Shoulder season weather is in full effect for most of the country as physical natural gas values Friday for weekend and Monday delivery slumped everywhere except for the Northeast, where gains were recorded as much of the region was expected to see one last shot of winter cold over the weekend.
NGI‘s National Spot Gas Average came in at $1.74 on Friday, just a penny lower than the previous day. Meanwhile, front-month natural gas futures, which inexplicably declined following a somewhat bullish storage draw report on Thursday, remained gun-shy of testing the psychological $2 price point. May natural gas on Friday traded between $1.925 to $1.992 before closing the regular session at $1.956, down three-tenths of a penny.
“We gapped higher following the April expiration on Tuesday, but it looks like we filled that gap Friday, which would bring us to $1.910,” said Elaine Levin, vice president of Powerhouse LLC, a Washington, DC-based risk management firm. “I’ve seen a number of stories this week about exports to the rescue and increased demand, which means we could be seeing a low for natural gas prices. I have to tell you though, until we talk summer weather, I think this market is going to have some problems. It is balanced, at best, for the bulls.”
One of those bullish reports this week came from BofA Merrill Lynch Global Research, which said the warmest winter on record in the United States collapsed natural gas prices to the lowest levels since 1999, but by July prices could begin to rise, if “normal” weather prevails and production continues to slide.
In the physical arena, the Northeast made the largest splash on Friday with individual point gains from a little more than a dime to nearly $1.50. AccuWeather.com meteorologist Renee Duff said Friday that a fresh shot of arctic air will usher spring snow into parts of the Great Lakes and Northeast during the first weekend of April. “An Alberta Clipper system diving down from Canada will deliver a round of snow and sharply colder conditions to the northeastern United States,” she said.

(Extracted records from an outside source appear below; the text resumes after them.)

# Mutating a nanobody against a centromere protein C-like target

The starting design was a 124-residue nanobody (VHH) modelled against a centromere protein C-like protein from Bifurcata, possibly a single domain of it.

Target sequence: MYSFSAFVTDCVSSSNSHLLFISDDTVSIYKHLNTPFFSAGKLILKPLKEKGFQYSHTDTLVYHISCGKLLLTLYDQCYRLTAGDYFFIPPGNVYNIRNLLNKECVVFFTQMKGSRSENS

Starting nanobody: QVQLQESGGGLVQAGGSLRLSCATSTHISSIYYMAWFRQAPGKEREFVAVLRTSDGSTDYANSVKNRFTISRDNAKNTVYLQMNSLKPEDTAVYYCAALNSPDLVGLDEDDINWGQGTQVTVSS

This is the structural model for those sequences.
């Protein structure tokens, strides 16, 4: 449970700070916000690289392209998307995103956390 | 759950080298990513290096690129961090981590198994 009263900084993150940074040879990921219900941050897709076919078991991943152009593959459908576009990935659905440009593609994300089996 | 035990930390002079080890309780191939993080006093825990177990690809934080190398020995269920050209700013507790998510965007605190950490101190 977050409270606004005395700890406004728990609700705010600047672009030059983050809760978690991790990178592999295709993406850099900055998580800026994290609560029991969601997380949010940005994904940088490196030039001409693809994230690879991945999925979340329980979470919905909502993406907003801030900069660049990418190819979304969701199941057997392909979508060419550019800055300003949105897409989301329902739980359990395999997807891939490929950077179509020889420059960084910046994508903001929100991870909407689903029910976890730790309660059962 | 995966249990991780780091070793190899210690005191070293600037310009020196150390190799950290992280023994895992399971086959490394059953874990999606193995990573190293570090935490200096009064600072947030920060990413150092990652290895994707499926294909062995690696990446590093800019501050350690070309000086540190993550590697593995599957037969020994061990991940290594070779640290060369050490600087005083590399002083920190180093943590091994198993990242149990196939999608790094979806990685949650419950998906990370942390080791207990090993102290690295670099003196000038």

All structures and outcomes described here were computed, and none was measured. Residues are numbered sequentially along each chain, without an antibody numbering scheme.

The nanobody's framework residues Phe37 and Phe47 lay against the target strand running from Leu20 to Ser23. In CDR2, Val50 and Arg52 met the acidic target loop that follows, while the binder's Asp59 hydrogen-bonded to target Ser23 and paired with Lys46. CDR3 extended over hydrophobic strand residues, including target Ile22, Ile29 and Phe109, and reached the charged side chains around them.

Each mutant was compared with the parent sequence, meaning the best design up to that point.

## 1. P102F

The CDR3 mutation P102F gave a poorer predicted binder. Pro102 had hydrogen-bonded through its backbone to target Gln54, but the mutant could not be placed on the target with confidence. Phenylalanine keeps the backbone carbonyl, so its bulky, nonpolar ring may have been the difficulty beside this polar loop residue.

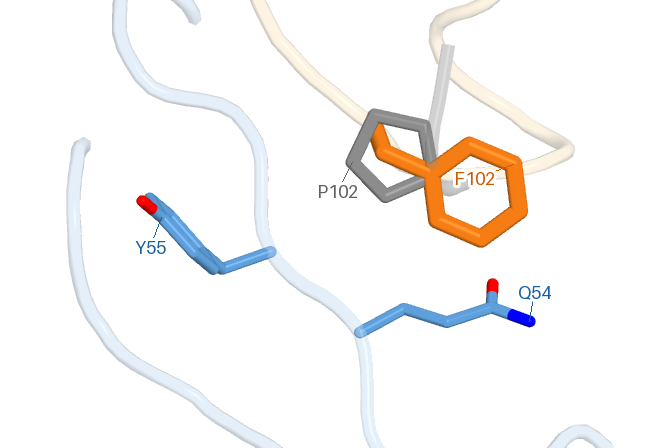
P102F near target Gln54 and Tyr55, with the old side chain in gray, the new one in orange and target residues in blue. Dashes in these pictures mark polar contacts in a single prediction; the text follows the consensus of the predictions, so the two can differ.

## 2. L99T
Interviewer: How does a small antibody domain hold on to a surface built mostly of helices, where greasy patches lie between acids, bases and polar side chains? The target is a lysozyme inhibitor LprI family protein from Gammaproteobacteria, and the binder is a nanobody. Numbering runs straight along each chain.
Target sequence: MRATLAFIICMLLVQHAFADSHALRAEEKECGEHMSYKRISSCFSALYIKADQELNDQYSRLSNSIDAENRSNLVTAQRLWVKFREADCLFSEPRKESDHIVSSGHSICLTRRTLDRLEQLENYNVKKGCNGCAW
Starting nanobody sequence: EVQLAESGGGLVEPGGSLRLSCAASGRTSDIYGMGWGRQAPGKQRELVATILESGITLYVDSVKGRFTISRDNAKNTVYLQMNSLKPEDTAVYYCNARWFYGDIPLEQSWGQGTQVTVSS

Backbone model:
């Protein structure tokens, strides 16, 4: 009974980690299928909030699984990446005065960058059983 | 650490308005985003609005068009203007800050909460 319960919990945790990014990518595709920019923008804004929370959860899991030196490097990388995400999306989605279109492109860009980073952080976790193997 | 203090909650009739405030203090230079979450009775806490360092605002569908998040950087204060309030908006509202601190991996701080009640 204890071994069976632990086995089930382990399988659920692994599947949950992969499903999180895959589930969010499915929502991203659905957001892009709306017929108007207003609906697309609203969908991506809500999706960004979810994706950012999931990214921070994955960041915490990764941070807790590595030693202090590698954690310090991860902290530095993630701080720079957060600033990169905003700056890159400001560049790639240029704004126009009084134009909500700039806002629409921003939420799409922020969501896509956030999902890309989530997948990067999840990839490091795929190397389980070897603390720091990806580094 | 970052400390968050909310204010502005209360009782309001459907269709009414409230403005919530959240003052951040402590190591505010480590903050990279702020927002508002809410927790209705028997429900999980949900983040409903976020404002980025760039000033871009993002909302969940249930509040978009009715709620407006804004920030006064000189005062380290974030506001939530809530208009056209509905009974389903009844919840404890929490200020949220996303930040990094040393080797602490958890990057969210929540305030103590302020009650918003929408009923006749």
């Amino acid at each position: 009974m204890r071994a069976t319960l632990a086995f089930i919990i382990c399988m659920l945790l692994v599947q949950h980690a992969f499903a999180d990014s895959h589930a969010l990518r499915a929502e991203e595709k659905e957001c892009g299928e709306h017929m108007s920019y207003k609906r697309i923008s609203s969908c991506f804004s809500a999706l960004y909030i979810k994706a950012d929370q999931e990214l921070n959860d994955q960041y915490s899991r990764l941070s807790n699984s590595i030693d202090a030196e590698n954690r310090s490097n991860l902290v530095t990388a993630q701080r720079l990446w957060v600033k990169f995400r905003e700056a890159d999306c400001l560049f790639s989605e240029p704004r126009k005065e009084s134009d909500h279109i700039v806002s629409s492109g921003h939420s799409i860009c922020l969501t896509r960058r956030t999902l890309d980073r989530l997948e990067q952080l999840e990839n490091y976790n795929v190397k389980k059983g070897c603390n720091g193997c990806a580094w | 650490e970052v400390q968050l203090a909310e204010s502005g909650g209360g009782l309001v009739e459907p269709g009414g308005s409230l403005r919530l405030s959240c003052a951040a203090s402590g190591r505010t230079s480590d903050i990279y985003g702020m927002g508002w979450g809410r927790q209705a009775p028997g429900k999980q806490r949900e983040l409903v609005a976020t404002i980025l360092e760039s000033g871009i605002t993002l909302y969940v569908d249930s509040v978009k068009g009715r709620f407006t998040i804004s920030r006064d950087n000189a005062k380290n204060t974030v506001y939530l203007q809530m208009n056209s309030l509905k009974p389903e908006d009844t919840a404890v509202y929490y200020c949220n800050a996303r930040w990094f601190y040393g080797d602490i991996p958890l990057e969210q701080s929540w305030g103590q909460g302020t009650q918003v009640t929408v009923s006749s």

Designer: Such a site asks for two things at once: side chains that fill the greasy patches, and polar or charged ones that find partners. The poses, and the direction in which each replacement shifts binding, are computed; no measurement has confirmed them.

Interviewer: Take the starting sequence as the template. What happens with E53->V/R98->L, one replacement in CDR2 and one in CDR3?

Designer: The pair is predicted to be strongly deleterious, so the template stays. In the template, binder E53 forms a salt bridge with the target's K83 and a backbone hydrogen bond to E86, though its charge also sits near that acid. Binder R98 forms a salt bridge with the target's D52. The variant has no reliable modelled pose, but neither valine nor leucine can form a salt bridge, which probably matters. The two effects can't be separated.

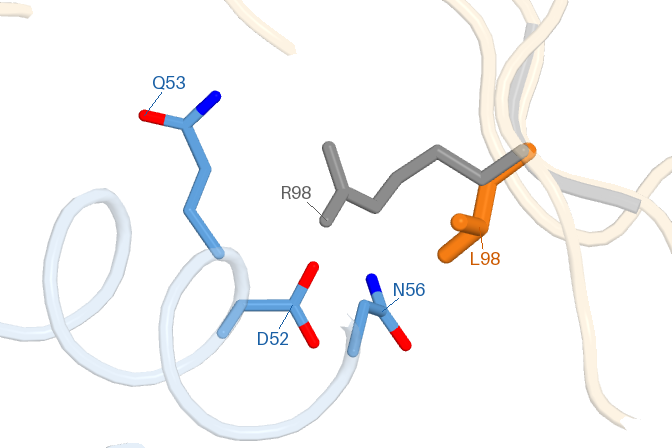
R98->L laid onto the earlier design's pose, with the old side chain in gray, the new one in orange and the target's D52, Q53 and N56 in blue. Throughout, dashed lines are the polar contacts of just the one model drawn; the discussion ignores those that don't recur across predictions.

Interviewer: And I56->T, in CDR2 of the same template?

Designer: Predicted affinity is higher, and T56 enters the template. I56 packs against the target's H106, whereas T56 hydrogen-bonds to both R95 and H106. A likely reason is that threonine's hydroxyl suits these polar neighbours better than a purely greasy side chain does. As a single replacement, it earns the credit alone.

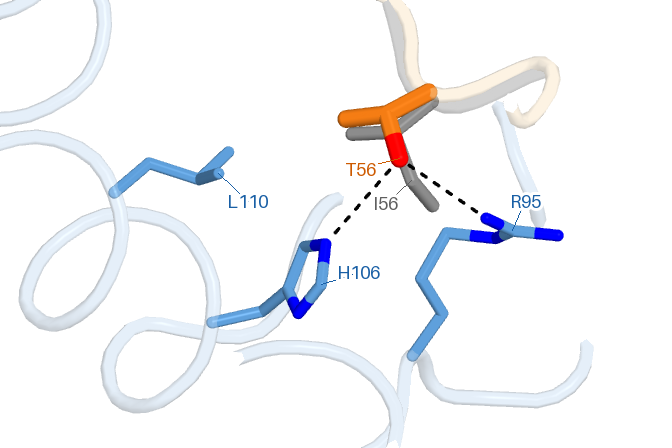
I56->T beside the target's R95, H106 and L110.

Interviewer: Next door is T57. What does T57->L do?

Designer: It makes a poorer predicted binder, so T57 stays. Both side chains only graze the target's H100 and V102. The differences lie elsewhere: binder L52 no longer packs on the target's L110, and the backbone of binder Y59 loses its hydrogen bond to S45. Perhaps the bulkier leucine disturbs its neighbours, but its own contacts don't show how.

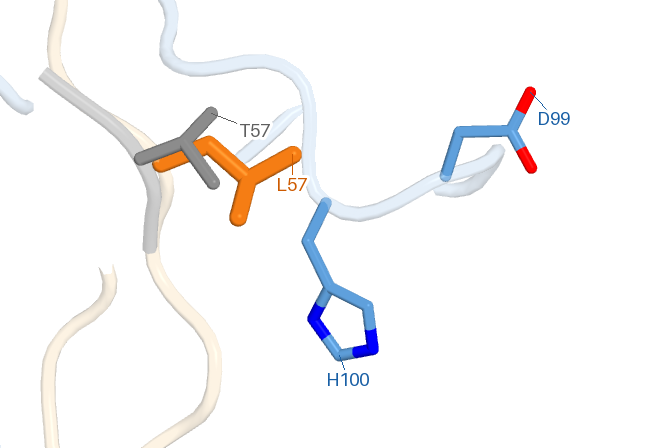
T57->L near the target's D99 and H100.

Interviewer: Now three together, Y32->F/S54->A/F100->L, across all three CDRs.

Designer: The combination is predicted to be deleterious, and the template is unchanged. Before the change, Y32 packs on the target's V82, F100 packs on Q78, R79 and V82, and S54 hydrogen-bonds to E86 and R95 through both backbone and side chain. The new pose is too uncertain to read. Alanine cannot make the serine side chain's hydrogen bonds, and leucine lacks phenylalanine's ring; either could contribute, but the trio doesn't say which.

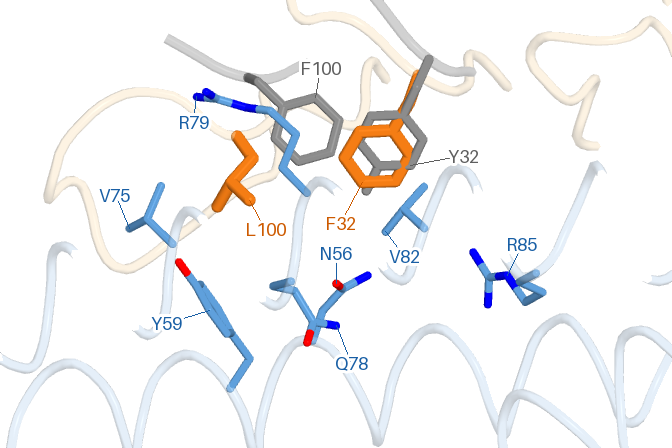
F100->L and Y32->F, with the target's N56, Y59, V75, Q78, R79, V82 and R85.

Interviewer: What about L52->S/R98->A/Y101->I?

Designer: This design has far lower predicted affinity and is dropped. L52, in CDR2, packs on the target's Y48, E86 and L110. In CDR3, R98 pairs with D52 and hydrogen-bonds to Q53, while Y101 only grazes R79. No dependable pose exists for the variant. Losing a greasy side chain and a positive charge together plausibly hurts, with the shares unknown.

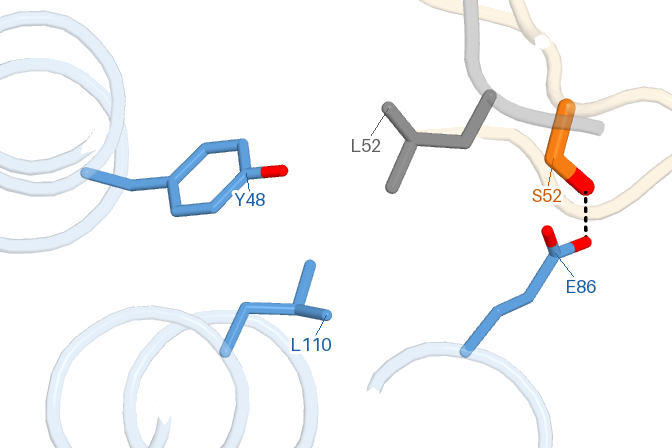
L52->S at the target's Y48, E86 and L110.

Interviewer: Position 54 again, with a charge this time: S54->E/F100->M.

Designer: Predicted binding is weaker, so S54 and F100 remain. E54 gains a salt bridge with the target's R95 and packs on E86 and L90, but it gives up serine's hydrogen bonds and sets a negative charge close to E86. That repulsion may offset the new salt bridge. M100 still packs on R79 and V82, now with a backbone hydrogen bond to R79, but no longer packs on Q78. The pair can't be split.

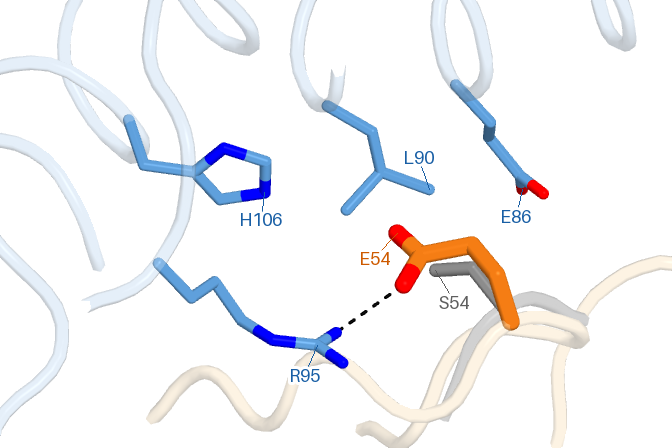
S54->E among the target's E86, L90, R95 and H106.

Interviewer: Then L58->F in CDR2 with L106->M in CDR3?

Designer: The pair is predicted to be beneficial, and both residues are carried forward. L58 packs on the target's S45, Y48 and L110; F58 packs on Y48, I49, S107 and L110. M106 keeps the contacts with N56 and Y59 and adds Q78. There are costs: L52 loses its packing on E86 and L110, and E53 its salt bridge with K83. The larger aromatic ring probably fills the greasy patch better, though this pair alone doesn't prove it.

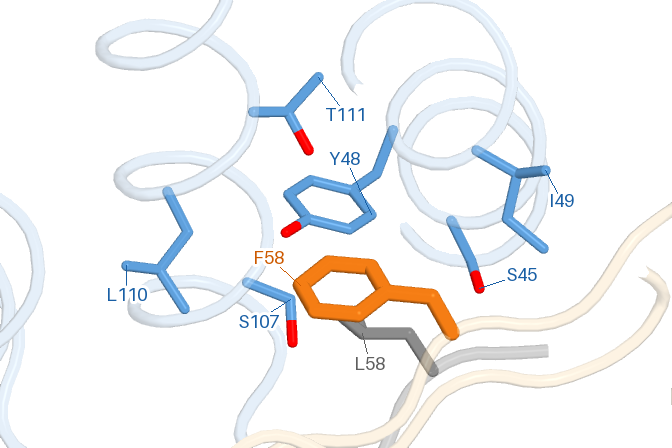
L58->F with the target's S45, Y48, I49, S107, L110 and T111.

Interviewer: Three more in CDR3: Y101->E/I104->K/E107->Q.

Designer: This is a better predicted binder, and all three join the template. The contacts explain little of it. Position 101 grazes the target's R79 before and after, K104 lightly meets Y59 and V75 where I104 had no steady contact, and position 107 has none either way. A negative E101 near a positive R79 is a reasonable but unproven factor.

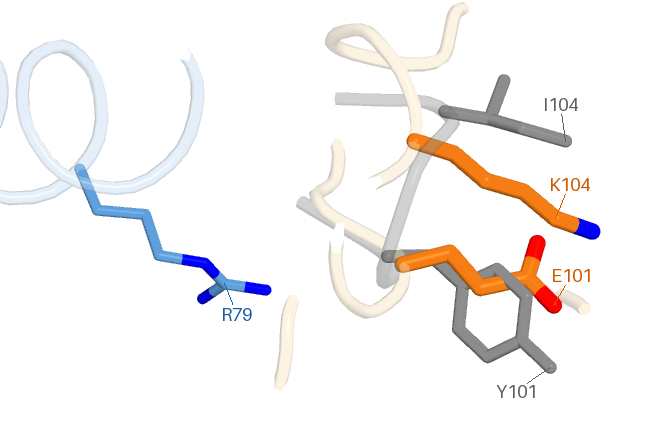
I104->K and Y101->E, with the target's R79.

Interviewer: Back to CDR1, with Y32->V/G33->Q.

“Behind this system, people will be double-checking the calendar as it will feel more like February in places such as New York City, Syracuse and Buffalo, NY; Boston; Burlington, VT; and Portland, ME,” Duff said, adding that “temperatures will fail to leave the 30s F in many northeastern cities on Sunday. Arctic winds, cloud cover, low humidity and other factors will contribute to AccuWeather RealFeel Temperatures in the teens and single digits.”